[MATERIAL FOR THIS TASK — start]

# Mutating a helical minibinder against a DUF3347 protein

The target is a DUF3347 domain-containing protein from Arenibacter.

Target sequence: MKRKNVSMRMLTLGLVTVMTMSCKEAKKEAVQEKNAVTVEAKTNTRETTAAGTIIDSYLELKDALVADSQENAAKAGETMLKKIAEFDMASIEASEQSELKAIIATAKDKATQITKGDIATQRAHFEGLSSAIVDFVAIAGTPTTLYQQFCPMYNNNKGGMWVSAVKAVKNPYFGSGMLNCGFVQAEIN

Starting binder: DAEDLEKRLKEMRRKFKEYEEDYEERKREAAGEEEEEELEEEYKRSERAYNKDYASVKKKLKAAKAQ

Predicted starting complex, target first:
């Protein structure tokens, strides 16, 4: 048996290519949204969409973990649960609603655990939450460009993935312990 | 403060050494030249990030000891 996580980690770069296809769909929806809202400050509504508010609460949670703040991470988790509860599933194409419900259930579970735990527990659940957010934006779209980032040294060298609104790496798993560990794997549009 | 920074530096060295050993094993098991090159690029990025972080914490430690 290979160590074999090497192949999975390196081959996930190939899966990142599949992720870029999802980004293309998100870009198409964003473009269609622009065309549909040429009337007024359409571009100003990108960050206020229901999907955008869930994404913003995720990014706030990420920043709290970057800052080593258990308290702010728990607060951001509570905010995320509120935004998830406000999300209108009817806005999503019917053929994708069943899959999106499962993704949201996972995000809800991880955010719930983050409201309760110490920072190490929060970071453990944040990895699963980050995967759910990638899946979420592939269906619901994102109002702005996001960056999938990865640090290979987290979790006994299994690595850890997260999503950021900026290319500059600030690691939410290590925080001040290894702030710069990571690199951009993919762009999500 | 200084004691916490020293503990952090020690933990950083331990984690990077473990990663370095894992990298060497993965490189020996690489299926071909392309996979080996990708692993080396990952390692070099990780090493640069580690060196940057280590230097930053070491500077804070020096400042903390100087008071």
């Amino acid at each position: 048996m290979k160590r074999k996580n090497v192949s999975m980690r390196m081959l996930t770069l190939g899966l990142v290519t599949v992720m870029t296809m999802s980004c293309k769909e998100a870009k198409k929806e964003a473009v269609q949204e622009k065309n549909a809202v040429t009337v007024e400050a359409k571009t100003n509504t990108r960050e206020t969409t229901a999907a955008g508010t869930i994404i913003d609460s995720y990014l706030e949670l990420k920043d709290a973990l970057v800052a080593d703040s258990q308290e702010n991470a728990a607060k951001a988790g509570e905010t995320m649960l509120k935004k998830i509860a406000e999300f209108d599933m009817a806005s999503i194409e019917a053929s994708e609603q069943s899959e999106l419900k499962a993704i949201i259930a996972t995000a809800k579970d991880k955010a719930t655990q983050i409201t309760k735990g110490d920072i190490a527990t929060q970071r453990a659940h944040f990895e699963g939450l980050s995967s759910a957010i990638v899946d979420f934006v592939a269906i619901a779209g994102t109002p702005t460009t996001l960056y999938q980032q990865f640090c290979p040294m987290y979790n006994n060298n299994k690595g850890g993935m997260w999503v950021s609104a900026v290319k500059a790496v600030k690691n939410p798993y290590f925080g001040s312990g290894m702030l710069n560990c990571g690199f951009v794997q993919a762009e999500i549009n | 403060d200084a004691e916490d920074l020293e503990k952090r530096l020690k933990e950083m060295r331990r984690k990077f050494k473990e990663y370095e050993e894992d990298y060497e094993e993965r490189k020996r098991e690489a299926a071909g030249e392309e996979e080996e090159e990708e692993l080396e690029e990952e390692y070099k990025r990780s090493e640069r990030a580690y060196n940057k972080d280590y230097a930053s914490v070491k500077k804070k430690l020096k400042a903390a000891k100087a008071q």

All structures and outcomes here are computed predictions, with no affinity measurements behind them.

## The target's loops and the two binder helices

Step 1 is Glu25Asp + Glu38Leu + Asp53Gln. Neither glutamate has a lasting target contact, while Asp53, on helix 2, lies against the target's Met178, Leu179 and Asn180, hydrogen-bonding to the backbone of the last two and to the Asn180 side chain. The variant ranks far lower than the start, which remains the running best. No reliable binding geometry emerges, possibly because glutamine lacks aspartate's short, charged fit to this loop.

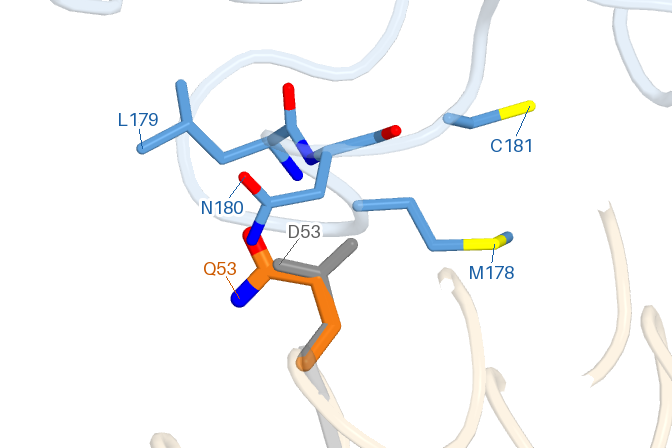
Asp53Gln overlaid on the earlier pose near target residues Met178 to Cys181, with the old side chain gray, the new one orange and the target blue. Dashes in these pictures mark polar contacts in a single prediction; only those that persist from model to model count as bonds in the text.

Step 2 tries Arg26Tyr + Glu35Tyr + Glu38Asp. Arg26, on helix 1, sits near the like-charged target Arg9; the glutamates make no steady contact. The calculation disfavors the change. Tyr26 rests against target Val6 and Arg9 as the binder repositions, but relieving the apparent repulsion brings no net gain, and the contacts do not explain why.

[MATERIAL FOR THIS TASK — finish]

**WHAT THE EXERCISE ASKS:** Please transcribe every record above exactly as written, leaving out the pictures.

**ANSWER AREA:**
# Mutating a helical minibinder against a DUF3347 protein

The target is a DUF3347 domain-containing protein from Arenibacter.

Target sequence: MKRKNVSMRMLTLGLVTVMTMSCKEAKKEAVQEKNAVTVEAKTNTRETTAAGTIIDSYLELKDALVADSQENAAKAGETMLKKIAEFDMASIEASEQSELKAIIATAKDKATQITKGDIATQRAHFEGLSSAIVDFVAIAGTPTTLYQQFCPMYNNNKGGMWVSAVKAVKNPYFGSGMLNCGFVQAEIN

Starting binder: DAEDLEKRLKEMRRKFKEYEEDYEERKREAAGEEEEEELEEEYKRSERAYNKDYASVKKKLKAAKAQ

Predicted starting complex, target first:
């Protein structure tokens, strides 16, 4: 048996290519949204969409973990649960609603655990939450460009993935312990 | 403060050494030249990030000891 996580980690770069296809769909929806809202400050509504508010609460949670703040991470988790509860599933194409419900259930579970735990527990659940957010934006779209980032040294060298609104790496798993560990794997549009 | 920074530096060295050993094993098991090159690029990025972080914490430690 290979160590074999090497192949999975390196081959996930190939899966990142599949992720870029999802980004293309998100870009198409964003473009269609622009065309549909040429009337007024359409571009100003990108960050206020229901999907955008869930994404913003995720990014706030990420920043709290970057800052080593258990308290702010728990607060951001509570905010995320509120935004998830406000999300209108009817806005999503019917053929994708069943899959999106499962993704949201996972995000809800991880955010719930983050409201309760110490920072190490929060970071453990944040990895699963980050995967759910990638899946979420592939269906619901994102109002702005996001960056999938990865640090290979987290979790006994299994690595850890997260999503950021900026290319500059600030690691939410290590925080001040290894702030710069990571690199951009993919762009999500 | 200084004691916490020293503990952090020690933990950083331990984690990077473990990663370095894992990298060497993965490189020996690489299926071909392309996979080996990708692993080396990952390692070099990780090493640069580690060196940057280590230097930053070491500077804070020096400042903390100087008071």
């Amino acid at each position: 048996m290979k160590r074999k996580n090497v192949s999975m980690r390196m081959l996930t770069l190939g899966l990142v290519t599949v992720m870029t296809m999802s980004c293309k769909e998100a870009k198409k929806e964003a473009v269609q949204e622009k065309n549909a809202v040429t009337v007024e400050a359409k571009t100003n509504t990108r960050e206020t969409t229901a999907a955008g508010t869930i994404i913003d609460s995720y990014l706030e949670l990420k920043d709290a973990l970057v800052a080593d703040s258990q308290e702010n991470a728990a607060k951001a988790g509570e905010t995320m649960l509120k935004k998830i509860a406000e999300f209108d599933m009817a806005s999503i194409e019917a053929s994708e609603q069943s899959e999106l419900k499962a993704i949201i259930a996972t995000a809800k579970d991880k955010a719930t655990q983050i409201t309760k735990g110490d920072i190490a527990t929060q970071r453990a659940h944040f990895e699963g939450l980050s995967s759910a957010i990638v899946d979420f934006v592939a269906i619901a779209g994102t109002p702005t460009t996001l960056y999938q980032q990865f640090c290979p040294m987290y979790n006994n060298n299994k690595g850890g993935m997260w999503v950021s609104a900026v290319k500059a790496v600030k690691n939410p798993y290590f925080g001040s312990g290894m702030l710069n560990c990571g690199f951009v794997q993919a762009e999500i549009n | 403060d200084a004691e916490d920074l020293e503990k952090r530096l020690k933990e950083m060295r331990r984690k990077f050494k473990e990663y370095e050993e894992d990298y060497e094993e993965r490189k020996r098991e690489a299926a071909g030249e392309e996979e080996e090159e990708e692993l080396e690029e990952e390692y070099k990025r990780s090493e640069r990030a580690y060196n940057k972080d280590y230097a930053s914490v070491k500077k804070k430690l020096k400042a903390a000891k100087a008071q």

All structures and outcomes here are computed predictions, with no affinity measurements behind them.

## The target's loops and the two binder helices

Step 1 is Glu25Asp + Glu38Leu + Asp53Gln. Neither glutamate has a lasting target contact, while Asp53, on helix 2, lies against the target's Met178, Leu179 and Asn180, hydrogen-bonding to the backbone of the last two and to the Asn180 side chain. The variant ranks far lower than the start, which remains the running best. No reliable binding geometry emerges, possibly because glutamine lacks aspartate's short, charged fit to this loop.

Asp53Gln overlaid on the earlier pose near target residues Met178 to Cys181, with the old side chain gray, the new one orange and the target blue. Dashes in these pictures mark polar contacts in a single prediction; only those that persist from model to model count as bonds in the text.

Step 2 tries Arg26Tyr + Glu35Tyr + Glu38Asp. Arg26, on helix 1, sits near the like-charged target Arg9; the glutamates make no steady contact. The calculation disfavors the change. Tyr26 rests against target Val6 and Arg9 as the binder repositions, but relieving the apparent repulsion brings no net gain, and the contacts do not explain why.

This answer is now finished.